(Data excerpts)
○ ○ ○ ○

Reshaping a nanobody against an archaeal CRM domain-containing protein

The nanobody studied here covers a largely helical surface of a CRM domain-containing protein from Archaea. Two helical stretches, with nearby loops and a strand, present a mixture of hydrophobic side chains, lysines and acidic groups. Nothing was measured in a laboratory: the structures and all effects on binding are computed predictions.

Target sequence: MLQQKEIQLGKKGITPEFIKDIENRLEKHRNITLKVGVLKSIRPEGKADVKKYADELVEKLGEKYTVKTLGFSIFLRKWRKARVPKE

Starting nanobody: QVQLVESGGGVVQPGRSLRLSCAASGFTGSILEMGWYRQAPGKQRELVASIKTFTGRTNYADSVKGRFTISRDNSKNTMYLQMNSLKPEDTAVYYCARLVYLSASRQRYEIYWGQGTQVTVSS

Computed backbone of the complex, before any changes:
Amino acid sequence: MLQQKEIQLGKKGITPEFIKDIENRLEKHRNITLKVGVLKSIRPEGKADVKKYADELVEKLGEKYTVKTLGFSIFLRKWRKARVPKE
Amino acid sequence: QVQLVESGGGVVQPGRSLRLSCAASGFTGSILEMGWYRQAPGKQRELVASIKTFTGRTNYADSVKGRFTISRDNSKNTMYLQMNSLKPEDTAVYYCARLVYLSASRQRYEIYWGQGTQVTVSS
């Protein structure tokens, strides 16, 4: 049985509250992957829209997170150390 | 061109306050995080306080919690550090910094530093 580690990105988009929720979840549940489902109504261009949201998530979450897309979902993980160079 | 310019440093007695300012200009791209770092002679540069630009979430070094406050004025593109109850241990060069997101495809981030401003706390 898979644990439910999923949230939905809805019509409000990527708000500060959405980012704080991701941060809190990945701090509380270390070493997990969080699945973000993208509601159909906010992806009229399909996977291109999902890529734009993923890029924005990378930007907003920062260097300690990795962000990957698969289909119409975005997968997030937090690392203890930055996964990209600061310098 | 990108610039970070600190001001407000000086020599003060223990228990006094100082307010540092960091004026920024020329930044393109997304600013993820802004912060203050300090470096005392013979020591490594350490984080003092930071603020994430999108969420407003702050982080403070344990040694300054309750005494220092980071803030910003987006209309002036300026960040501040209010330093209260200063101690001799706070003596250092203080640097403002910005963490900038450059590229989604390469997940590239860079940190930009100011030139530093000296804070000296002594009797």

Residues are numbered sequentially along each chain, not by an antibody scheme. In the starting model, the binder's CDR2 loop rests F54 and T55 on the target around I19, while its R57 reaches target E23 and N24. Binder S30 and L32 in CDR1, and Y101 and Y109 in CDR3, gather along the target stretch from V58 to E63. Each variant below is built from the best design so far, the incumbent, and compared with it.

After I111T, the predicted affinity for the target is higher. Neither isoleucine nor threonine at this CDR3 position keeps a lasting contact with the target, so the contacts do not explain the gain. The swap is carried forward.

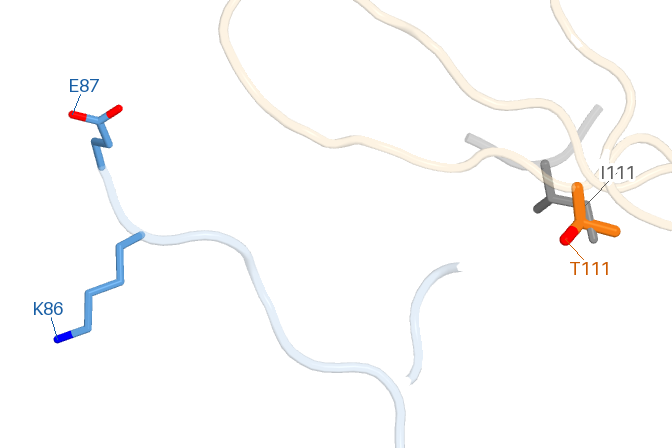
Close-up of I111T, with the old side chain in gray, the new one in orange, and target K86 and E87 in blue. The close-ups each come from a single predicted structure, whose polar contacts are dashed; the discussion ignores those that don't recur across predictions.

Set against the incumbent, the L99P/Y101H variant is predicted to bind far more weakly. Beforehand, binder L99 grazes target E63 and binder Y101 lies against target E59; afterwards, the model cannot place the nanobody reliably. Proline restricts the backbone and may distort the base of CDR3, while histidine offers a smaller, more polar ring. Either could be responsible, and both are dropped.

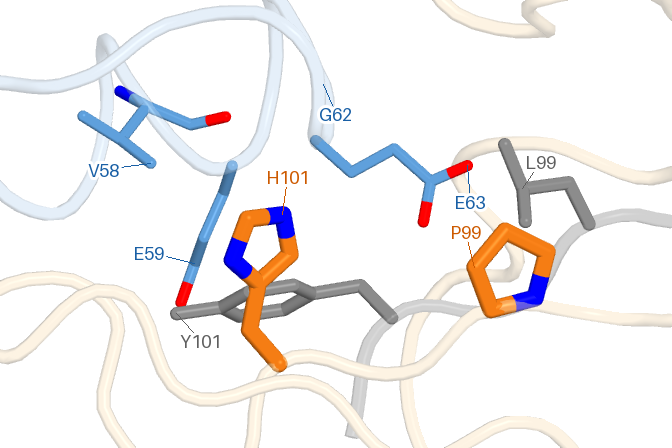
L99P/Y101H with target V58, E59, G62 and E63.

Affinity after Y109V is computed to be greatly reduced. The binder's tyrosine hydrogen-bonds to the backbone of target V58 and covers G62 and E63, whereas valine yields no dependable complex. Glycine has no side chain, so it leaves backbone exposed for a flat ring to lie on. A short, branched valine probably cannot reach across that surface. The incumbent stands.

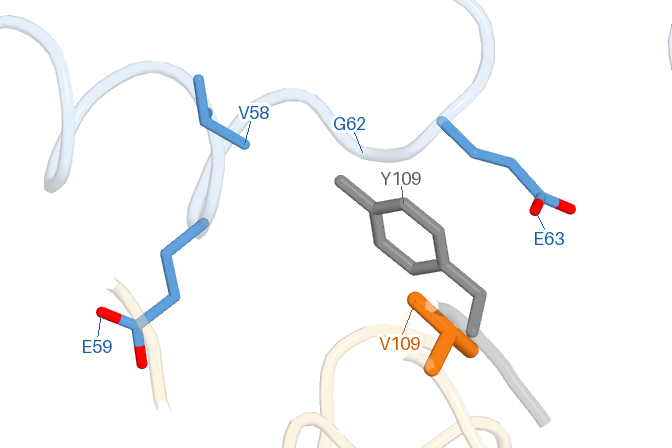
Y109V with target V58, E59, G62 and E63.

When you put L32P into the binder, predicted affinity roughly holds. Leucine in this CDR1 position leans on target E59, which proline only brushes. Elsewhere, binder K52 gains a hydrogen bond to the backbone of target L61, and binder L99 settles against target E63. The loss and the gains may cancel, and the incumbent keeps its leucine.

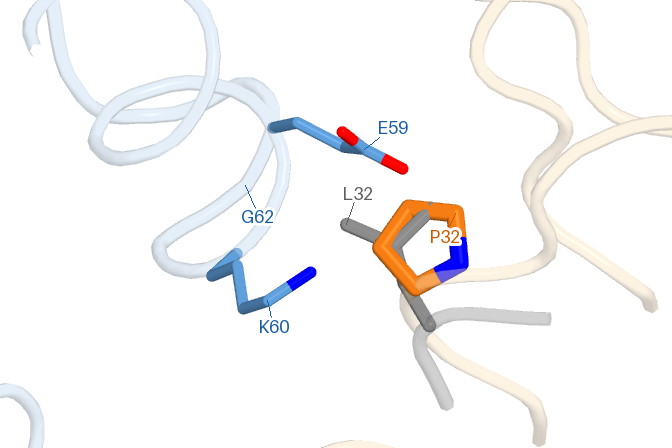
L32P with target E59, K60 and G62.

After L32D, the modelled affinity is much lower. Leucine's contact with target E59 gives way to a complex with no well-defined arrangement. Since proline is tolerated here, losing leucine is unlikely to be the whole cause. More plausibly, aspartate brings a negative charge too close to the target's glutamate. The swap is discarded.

○ ○ ○ ○

Work instructions | Return only the lines of the records in which the string "position" appears.

Answer to this problem |
After I111T, the predicted affinity for the target is higher. Neither isoleucine nor threonine at this CDR3 position keeps a lasting contact with the target, so the contacts do not explain the gain. The swap is carried forward.
When you put L32P into the binder, predicted affinity roughly holds. Leucine in this CDR1 position leans on target E59, which proline only brushes. Elsewhere, binder K52 gains a hydrogen bond to the backbone of target L61, and binder L99 settles against target E63. The loss and the gains may cancel, and the incumbent keeps its leucine.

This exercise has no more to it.